Take the lines below beginning at the line that has "Leu56 to Ala near target Met67 and Arg155." and stopping after the line that has "User: With Ala56", and print them exactly as they are, with no other lines.

[[ DATA EXTRACTS open ]]

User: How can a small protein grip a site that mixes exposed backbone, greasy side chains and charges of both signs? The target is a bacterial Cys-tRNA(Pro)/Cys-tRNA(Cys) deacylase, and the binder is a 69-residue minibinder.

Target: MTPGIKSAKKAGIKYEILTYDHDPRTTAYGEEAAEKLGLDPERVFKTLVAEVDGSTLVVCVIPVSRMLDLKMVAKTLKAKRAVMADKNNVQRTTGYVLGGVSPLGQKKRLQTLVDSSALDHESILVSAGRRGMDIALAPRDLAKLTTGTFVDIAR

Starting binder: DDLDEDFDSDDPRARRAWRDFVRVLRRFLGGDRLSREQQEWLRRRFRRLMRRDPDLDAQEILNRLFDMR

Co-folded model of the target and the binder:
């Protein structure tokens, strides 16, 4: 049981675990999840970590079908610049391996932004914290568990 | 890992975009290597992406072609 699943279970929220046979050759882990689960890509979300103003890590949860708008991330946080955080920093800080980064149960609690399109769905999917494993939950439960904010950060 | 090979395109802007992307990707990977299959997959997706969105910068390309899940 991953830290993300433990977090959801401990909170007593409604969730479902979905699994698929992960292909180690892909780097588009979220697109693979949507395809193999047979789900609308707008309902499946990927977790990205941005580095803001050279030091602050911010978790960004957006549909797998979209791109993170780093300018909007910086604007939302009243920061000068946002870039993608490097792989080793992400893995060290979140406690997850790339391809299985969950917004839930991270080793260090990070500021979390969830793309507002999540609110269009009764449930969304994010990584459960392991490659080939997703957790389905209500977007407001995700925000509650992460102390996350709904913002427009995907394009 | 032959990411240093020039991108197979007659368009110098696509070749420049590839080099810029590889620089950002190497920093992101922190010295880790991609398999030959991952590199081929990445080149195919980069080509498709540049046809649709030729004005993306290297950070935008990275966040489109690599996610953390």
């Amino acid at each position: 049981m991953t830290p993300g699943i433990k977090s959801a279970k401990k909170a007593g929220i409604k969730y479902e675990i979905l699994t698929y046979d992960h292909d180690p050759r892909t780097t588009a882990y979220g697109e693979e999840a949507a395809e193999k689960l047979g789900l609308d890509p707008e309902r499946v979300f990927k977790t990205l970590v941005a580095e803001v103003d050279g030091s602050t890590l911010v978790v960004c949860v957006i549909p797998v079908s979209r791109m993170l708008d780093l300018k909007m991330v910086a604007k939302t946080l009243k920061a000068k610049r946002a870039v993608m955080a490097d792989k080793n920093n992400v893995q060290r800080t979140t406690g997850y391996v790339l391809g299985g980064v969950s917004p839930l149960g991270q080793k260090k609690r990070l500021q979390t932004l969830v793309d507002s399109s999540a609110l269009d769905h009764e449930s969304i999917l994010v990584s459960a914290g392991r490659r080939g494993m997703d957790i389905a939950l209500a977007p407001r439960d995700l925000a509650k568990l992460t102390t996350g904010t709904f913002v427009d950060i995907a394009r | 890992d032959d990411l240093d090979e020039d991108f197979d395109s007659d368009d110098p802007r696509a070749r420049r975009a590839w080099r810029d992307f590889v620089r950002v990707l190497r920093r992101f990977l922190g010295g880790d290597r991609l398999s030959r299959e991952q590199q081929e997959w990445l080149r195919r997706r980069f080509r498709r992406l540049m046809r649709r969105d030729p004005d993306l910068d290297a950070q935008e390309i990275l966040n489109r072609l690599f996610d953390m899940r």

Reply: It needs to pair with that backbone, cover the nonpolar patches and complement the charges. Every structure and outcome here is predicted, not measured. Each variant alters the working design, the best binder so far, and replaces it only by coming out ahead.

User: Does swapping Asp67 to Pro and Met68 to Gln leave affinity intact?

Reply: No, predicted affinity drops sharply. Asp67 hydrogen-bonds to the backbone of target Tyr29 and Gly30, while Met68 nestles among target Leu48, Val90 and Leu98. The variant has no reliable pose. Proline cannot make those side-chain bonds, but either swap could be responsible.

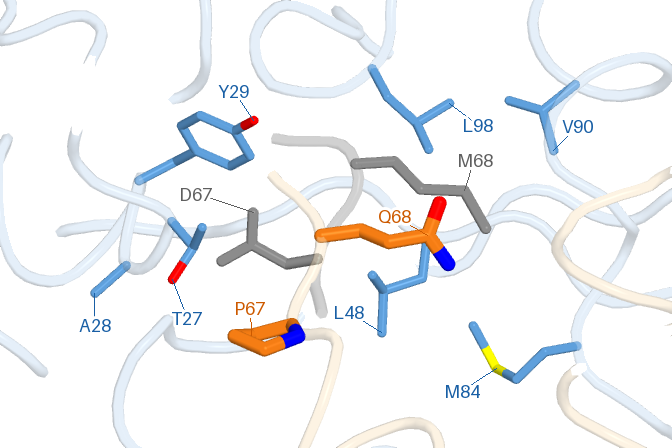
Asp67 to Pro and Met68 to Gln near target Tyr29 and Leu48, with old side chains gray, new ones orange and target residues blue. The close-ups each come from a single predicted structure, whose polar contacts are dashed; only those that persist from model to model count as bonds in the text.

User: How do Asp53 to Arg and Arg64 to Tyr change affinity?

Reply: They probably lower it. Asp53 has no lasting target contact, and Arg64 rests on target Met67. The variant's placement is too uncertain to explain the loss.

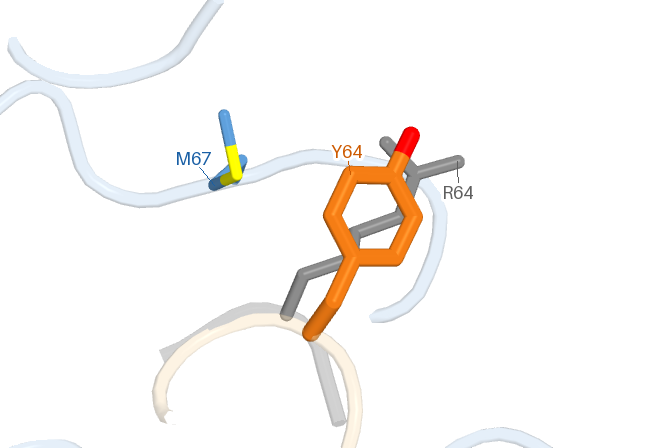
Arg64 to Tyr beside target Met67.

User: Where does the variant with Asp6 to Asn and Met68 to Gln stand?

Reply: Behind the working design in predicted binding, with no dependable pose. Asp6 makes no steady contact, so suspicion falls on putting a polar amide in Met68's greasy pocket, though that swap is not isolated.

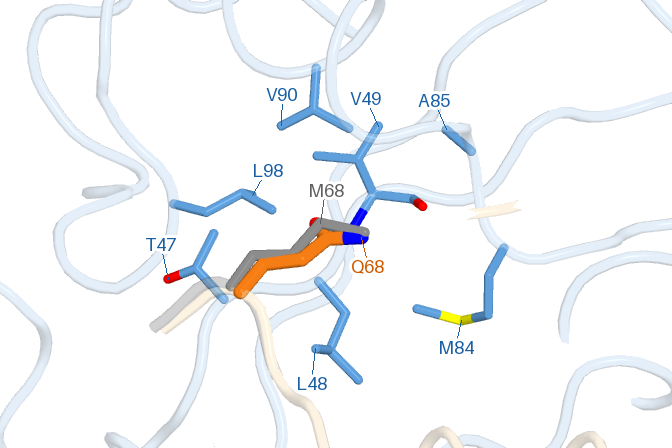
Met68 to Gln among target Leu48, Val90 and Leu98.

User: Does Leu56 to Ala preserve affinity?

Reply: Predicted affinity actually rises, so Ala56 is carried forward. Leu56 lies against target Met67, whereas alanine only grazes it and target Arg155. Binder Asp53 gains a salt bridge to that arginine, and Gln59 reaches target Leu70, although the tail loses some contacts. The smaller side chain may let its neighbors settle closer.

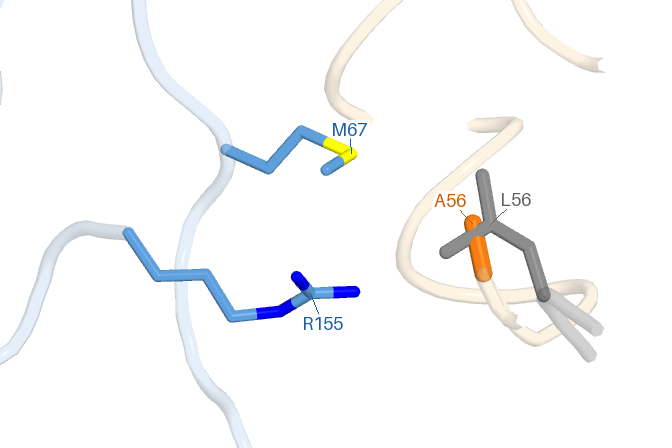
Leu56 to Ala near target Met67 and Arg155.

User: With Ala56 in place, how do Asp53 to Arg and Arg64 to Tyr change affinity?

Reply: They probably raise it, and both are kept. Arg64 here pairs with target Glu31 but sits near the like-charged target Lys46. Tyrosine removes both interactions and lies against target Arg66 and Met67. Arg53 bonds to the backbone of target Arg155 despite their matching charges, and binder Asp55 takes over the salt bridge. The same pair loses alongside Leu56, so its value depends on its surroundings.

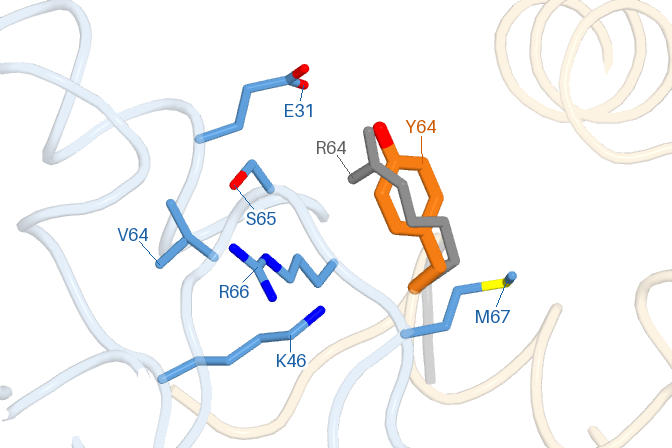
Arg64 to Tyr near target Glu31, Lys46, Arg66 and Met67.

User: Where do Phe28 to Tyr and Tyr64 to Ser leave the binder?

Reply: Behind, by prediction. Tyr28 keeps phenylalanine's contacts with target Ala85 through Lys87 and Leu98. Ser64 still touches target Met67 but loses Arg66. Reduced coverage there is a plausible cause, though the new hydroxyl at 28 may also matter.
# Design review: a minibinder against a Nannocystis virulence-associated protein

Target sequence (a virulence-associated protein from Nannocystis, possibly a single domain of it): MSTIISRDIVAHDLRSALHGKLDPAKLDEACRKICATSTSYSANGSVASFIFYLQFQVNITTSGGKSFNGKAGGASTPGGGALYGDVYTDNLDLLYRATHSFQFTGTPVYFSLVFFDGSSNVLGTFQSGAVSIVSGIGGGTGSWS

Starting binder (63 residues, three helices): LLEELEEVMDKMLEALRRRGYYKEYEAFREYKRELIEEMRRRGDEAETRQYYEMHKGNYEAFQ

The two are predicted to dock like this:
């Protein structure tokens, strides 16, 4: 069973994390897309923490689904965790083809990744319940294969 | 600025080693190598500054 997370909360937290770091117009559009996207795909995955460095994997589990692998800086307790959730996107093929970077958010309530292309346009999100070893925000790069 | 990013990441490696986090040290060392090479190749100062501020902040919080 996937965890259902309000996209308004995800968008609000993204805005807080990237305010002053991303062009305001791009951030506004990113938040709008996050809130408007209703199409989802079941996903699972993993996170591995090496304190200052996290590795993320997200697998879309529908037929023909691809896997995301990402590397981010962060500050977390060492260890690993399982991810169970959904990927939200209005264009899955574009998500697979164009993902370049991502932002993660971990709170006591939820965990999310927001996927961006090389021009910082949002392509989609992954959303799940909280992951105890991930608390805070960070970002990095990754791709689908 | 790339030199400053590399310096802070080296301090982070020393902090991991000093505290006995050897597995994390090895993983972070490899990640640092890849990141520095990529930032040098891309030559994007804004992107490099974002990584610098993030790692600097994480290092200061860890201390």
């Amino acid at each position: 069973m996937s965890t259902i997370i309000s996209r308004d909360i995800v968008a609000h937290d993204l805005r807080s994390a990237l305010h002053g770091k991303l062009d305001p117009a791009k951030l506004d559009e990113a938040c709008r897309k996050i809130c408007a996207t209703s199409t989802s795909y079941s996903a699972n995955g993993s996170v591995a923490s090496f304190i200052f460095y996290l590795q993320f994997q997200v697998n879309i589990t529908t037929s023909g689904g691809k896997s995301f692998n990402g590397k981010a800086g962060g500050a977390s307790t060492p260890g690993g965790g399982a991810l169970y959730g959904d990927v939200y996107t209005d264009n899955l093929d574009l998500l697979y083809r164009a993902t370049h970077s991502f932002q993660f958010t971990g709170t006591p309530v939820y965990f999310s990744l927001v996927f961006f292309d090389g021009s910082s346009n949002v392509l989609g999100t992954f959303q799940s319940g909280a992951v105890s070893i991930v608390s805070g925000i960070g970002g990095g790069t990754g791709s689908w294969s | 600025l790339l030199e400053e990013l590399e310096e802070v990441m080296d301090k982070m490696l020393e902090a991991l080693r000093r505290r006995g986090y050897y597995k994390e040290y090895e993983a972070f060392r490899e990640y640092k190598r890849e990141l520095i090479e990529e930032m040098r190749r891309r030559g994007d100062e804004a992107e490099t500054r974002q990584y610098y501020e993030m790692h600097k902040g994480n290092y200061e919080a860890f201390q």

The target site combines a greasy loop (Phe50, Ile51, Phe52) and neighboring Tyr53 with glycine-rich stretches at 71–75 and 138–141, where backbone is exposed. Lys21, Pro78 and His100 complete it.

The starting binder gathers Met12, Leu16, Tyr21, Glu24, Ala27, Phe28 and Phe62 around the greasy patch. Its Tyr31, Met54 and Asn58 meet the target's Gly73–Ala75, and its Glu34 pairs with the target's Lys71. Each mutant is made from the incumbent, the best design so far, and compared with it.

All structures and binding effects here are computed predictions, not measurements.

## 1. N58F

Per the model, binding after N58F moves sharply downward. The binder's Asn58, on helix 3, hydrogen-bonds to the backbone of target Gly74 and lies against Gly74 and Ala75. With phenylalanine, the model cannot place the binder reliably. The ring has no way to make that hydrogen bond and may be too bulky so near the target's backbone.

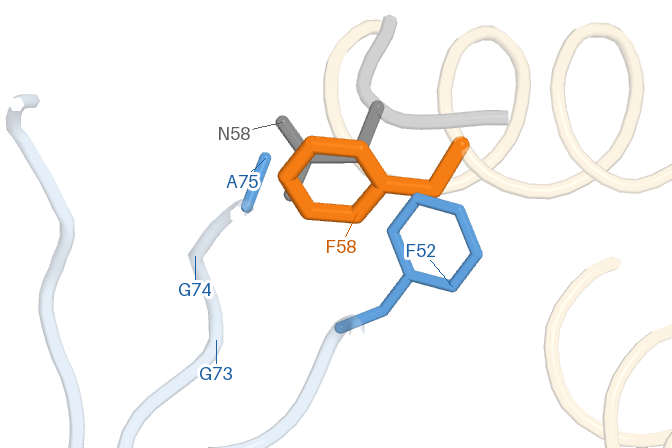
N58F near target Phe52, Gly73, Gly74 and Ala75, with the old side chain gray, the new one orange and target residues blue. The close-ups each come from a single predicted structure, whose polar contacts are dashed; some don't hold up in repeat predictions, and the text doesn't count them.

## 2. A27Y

[[ DATA EXTRACTS closed ]]

[SOLVED PROBLEM]:
Leu56 to Ala near target Met67 and Arg155.

User: With Ala56 in place, how do Asp53 to Arg and Arg64 to Tyr change affinity?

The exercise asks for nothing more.